Stored items:
#####

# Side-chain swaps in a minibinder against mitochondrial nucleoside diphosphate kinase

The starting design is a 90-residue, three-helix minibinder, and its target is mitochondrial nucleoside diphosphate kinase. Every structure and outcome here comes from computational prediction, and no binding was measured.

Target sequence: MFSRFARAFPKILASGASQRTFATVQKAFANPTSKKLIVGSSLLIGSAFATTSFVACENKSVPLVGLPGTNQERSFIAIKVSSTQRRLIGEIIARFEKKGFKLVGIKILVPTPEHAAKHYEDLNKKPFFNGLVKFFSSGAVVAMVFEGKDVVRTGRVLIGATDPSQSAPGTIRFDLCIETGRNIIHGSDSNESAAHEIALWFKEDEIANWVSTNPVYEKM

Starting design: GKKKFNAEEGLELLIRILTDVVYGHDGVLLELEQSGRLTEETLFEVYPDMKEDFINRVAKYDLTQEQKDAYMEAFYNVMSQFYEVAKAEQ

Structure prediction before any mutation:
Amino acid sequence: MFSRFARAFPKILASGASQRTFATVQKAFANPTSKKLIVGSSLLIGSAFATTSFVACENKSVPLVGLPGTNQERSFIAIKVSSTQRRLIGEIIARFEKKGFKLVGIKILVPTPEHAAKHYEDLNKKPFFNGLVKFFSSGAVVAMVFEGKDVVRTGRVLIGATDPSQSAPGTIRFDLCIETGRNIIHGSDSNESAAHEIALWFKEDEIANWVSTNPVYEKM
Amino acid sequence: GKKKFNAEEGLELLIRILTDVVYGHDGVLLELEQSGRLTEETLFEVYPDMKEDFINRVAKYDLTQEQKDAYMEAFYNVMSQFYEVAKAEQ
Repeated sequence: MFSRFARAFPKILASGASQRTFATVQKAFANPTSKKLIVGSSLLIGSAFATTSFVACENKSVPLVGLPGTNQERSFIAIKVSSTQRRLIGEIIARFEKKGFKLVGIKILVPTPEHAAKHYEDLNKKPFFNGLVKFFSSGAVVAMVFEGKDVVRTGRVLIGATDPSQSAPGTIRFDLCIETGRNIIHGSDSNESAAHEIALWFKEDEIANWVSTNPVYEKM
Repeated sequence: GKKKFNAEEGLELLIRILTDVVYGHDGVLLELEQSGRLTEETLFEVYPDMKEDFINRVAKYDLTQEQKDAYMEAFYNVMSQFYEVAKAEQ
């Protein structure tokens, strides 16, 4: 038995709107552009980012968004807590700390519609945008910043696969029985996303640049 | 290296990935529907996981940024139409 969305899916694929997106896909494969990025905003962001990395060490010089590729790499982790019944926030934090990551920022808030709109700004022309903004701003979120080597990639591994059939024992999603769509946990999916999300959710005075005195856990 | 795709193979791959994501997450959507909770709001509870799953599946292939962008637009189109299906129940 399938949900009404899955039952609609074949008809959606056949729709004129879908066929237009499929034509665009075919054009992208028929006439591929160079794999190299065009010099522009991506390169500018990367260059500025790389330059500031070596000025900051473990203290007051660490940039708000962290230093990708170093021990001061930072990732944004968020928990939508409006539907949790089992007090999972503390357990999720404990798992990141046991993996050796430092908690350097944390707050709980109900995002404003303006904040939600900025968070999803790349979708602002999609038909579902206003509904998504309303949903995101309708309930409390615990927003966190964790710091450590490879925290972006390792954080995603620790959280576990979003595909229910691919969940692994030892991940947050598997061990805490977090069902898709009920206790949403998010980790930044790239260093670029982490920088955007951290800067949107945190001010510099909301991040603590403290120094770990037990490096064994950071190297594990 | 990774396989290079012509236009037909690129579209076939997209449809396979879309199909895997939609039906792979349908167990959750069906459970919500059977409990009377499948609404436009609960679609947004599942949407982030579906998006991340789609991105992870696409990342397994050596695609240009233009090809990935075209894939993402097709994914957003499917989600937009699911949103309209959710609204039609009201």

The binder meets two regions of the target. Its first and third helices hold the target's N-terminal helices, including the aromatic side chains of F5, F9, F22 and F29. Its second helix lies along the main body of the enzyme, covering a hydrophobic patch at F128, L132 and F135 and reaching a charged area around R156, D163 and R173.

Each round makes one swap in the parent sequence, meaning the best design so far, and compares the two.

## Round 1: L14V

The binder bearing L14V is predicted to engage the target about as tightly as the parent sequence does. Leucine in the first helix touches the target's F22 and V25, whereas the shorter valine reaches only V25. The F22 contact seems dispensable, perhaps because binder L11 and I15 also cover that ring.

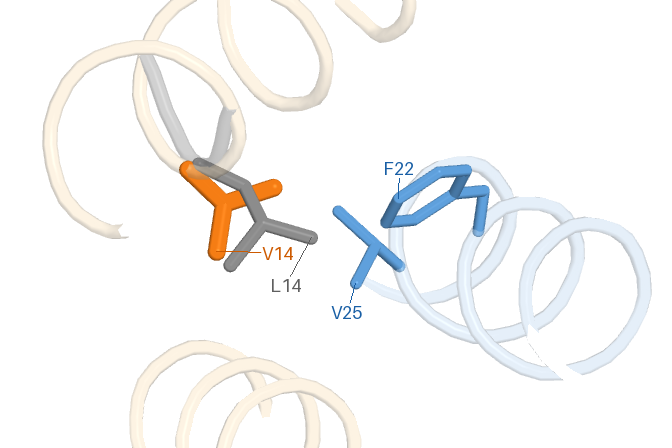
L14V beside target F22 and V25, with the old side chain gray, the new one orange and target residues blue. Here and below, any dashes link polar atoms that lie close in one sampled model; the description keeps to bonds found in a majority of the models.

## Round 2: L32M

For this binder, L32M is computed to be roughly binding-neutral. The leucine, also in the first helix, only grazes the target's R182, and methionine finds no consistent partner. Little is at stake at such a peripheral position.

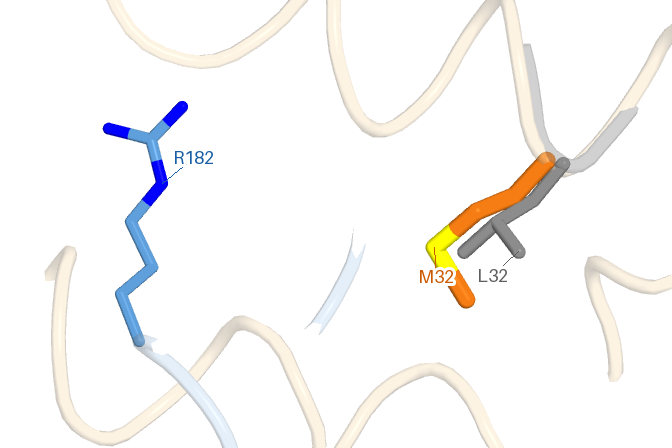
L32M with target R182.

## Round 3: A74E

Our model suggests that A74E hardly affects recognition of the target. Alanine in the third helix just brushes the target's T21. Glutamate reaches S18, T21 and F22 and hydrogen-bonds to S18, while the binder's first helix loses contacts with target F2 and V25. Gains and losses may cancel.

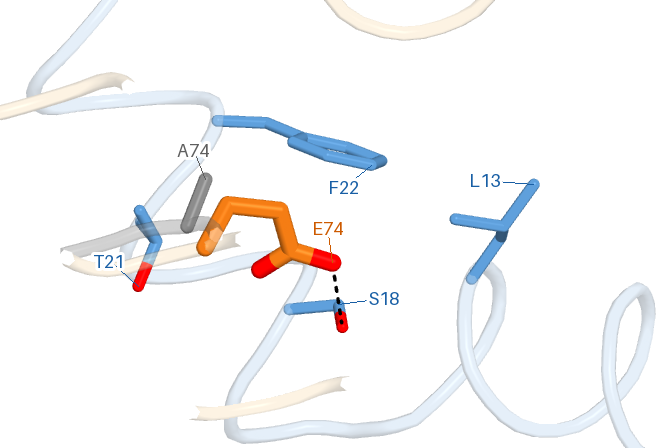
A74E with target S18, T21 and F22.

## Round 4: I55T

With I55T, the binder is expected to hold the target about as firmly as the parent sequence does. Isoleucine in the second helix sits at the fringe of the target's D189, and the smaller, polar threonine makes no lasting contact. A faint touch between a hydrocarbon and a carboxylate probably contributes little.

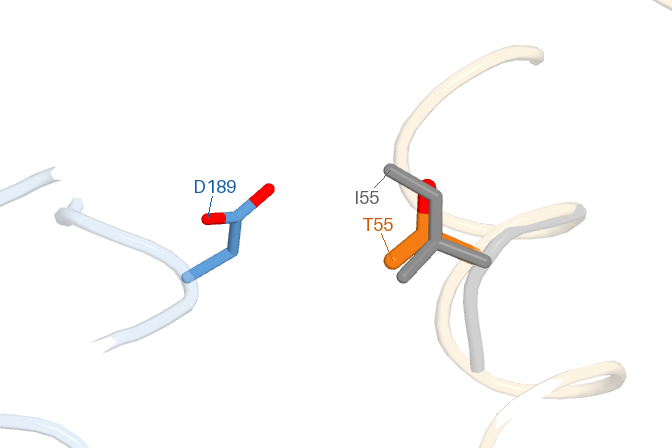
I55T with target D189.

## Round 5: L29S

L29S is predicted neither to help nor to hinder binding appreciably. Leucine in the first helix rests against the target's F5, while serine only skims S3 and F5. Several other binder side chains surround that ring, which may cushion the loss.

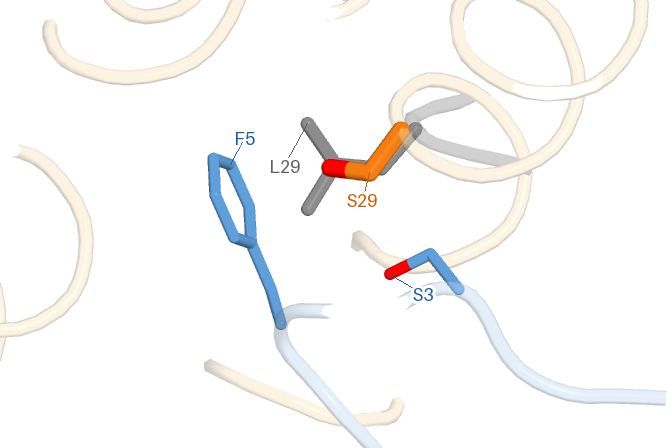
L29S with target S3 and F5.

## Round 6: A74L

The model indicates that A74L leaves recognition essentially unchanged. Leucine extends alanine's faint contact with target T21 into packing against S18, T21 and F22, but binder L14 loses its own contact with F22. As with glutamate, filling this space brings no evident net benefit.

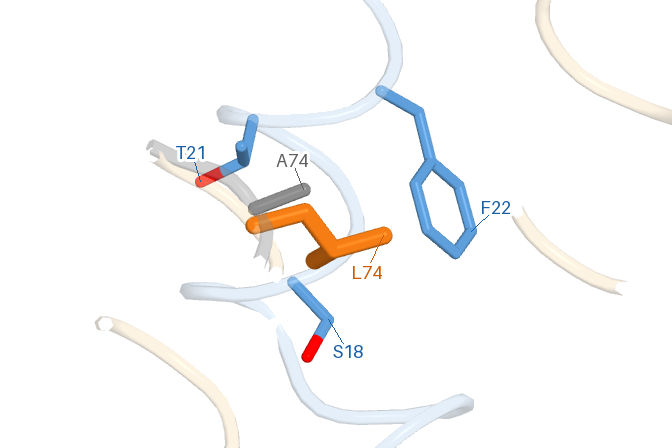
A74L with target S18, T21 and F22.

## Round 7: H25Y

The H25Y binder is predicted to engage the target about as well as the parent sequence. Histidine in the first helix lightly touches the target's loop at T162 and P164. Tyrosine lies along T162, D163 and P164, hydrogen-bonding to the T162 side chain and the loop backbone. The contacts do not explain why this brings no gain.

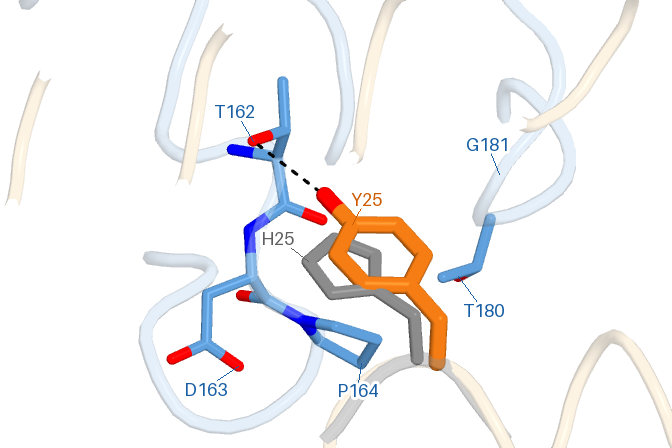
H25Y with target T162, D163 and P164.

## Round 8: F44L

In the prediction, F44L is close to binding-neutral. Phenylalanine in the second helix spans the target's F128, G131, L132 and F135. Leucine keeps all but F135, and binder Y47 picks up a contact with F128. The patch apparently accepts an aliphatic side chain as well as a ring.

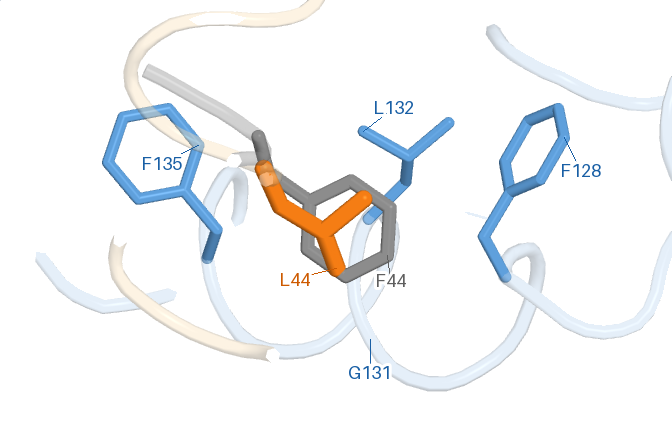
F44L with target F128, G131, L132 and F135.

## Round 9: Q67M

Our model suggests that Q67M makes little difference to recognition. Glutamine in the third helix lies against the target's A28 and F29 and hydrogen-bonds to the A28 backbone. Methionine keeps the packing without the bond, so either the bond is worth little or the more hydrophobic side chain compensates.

#####

[Exercise details] Extract, please, the lines from the start of the entries above through the one with "Structure prediction before", both included, reproducing each exactly and adding nothing.

[Result of the task]
# Side-chain swaps in a minibinder against mitochondrial nucleoside diphosphate kinase

The starting design is a 90-residue, three-helix minibinder, and its target is mitochondrial nucleoside diphosphate kinase. Every structure and outcome here comes from computational prediction, and no binding was measured.

Target sequence: MFSRFARAFPKILASGASQRTFATVQKAFANPTSKKLIVGSSLLIGSAFATTSFVACENKSVPLVGLPGTNQERSFIAIKVSSTQRRLIGEIIARFEKKGFKLVGIKILVPTPEHAAKHYEDLNKKPFFNGLVKFFSSGAVVAMVFEGKDVVRTGRVLIGATDPSQSAPGTIRFDLCIETGRNIIHGSDSNESAAHEIALWFKEDEIANWVSTNPVYEKM

Starting design: GKKKFNAEEGLELLIRILTDVVYGHDGVLLELEQSGRLTEETLFEVYPDMKEDFINRVAKYDLTQEQKDAYMEAFYNVMSQFYEVAKAEQ

Structure prediction before any mutation:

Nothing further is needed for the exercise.